All the Things We Do in the Dark
- Author: Saundra Mitchell
- Language: English
- Genre: Young adult novel; Psychological thriller; Mystery novel;
- Publisher: HarperTeen
- Publication date: October 29, 2019
- Awards: Lambda Literary Award for Children's and Young Adult Literature shortlist
- ISBN: 9780062852595

= All the Things We Do in the Dark =

2019 young adult novel by Saundra Mitchell

All the Things We Do in the Dark is a young adult psychological thriller novel by Saundra Mitchell, published October 29, 2019 by HarperTeen. The book was shortlisted for the Lambda Literary Award for Children's and Young Adult Literature.

== Summary ==
Because the story covers content that may be triggering for readers who are trauma survivors, the novel includes a trigger warning and resources. The novel follows 17-year-old Ava, who experienced a sexual assault in her childhood, after she finds a woman's corpse in the woods. Instead of reporting to the police, Ava "protect[s] and care[s] for her," enlisting the help of the victim's friend to solve the case. Most characters are Caucasian with the exception of the main character's lover being Jewish and part-Korean.

== Reception ==
All the Things We Do in the Dark received a starred review from Publishers Weekly'.

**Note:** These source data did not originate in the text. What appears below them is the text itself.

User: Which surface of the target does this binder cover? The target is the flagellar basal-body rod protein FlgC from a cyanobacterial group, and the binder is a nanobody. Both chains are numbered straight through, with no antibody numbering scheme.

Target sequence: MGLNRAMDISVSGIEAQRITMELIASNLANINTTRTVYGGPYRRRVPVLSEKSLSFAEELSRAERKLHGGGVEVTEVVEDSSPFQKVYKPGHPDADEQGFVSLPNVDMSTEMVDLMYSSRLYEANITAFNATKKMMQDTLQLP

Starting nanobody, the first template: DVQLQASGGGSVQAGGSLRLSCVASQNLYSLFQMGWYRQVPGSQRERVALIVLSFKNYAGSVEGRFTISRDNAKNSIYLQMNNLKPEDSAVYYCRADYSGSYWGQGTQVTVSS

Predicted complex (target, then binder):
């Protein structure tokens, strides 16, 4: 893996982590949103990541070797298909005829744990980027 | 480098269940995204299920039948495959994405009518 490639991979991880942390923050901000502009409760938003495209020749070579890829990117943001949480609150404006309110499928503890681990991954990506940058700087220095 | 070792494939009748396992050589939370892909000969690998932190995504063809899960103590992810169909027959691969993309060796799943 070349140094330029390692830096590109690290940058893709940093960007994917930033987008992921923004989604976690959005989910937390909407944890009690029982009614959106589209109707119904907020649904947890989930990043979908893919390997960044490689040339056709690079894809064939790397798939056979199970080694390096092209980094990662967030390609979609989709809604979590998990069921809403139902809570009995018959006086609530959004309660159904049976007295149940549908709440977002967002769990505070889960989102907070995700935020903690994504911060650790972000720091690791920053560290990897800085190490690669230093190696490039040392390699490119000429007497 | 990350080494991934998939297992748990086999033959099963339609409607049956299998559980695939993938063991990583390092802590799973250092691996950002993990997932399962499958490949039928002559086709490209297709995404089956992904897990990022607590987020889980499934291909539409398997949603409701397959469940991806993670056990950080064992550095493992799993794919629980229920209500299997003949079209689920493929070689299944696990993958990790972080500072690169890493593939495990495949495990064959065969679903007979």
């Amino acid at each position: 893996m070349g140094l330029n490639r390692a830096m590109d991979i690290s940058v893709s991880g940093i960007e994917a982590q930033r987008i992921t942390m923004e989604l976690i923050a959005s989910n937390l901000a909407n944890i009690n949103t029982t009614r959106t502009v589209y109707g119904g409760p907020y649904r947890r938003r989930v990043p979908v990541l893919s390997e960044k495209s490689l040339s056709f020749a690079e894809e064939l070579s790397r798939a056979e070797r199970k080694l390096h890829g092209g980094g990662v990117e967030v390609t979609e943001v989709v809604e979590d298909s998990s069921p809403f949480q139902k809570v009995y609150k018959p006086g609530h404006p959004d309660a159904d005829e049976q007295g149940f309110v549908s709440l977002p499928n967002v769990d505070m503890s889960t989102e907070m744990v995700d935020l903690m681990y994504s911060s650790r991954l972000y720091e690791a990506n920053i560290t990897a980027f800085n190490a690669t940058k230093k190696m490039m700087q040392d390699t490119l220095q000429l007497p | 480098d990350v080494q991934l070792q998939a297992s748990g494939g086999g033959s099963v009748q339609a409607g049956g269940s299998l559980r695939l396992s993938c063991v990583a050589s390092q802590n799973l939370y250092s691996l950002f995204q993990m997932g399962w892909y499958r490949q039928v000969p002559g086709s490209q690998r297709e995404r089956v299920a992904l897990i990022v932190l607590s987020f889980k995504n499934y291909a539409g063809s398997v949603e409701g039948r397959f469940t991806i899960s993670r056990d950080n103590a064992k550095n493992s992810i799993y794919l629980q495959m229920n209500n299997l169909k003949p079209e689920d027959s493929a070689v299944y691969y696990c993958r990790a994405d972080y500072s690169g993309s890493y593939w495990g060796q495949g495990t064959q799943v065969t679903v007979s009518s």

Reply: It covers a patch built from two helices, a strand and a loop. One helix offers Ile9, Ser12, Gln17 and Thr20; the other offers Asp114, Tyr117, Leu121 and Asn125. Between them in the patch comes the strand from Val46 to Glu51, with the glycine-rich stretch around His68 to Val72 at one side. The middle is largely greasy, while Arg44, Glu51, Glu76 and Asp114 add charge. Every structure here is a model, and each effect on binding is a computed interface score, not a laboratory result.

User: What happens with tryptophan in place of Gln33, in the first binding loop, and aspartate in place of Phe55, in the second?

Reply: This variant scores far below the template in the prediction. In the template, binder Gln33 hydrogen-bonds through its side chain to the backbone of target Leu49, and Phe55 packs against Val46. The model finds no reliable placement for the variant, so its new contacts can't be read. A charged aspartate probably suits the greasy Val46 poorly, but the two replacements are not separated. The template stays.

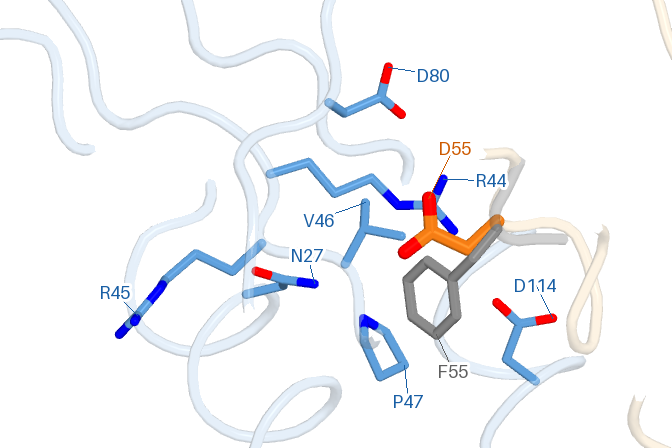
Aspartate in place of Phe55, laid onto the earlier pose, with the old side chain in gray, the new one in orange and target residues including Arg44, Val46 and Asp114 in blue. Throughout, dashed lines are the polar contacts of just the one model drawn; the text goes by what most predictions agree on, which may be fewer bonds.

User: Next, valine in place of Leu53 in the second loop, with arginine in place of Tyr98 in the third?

Kirkus Reviews referred to the novel as a "searing, fast-paced whodunit that addresses sexual assault head-on," while Booklist called it an "insightful, cathartic read." Booklist further highlighted how "Mitchell mixes contemporary drama—the joy of first love, the pain of breaking friendships—with psychological thriller."'

Both Booklist and The Bulletin of the Center for Children’s Books highlighted the Mitchell's author's note, which includes contact information for sexual assault helplines.

School Library Journal also provided a positive review.

All the Things We Do in the Dark was shortlisted for the Lambda Literary Award for Children's and Young Adult Literature.

=== Censorship ===
All the Things We Do in the Dark has been included in several book challenges and bans across the United States. Some public libraries have deemed the novel inappropriate for young readers. In Florida, the Collier County Public School Library restricted access to the book due to objections over its sexual content. In Texas, the Midland County Public Library moved the book to an adults-only section and removed it from nearby library systems following concerns about its depiction of gender and sexuality. In Virginia, the novel was among several titles challenged in Spotsylvania County Public Schools in 2023. A community member filed objections to the book for containing mature themes, and the district temporarily removed it pending review. Although a committee recommended the title be retained, the superintendent ordered the removal of All the Things We Do in the Dark.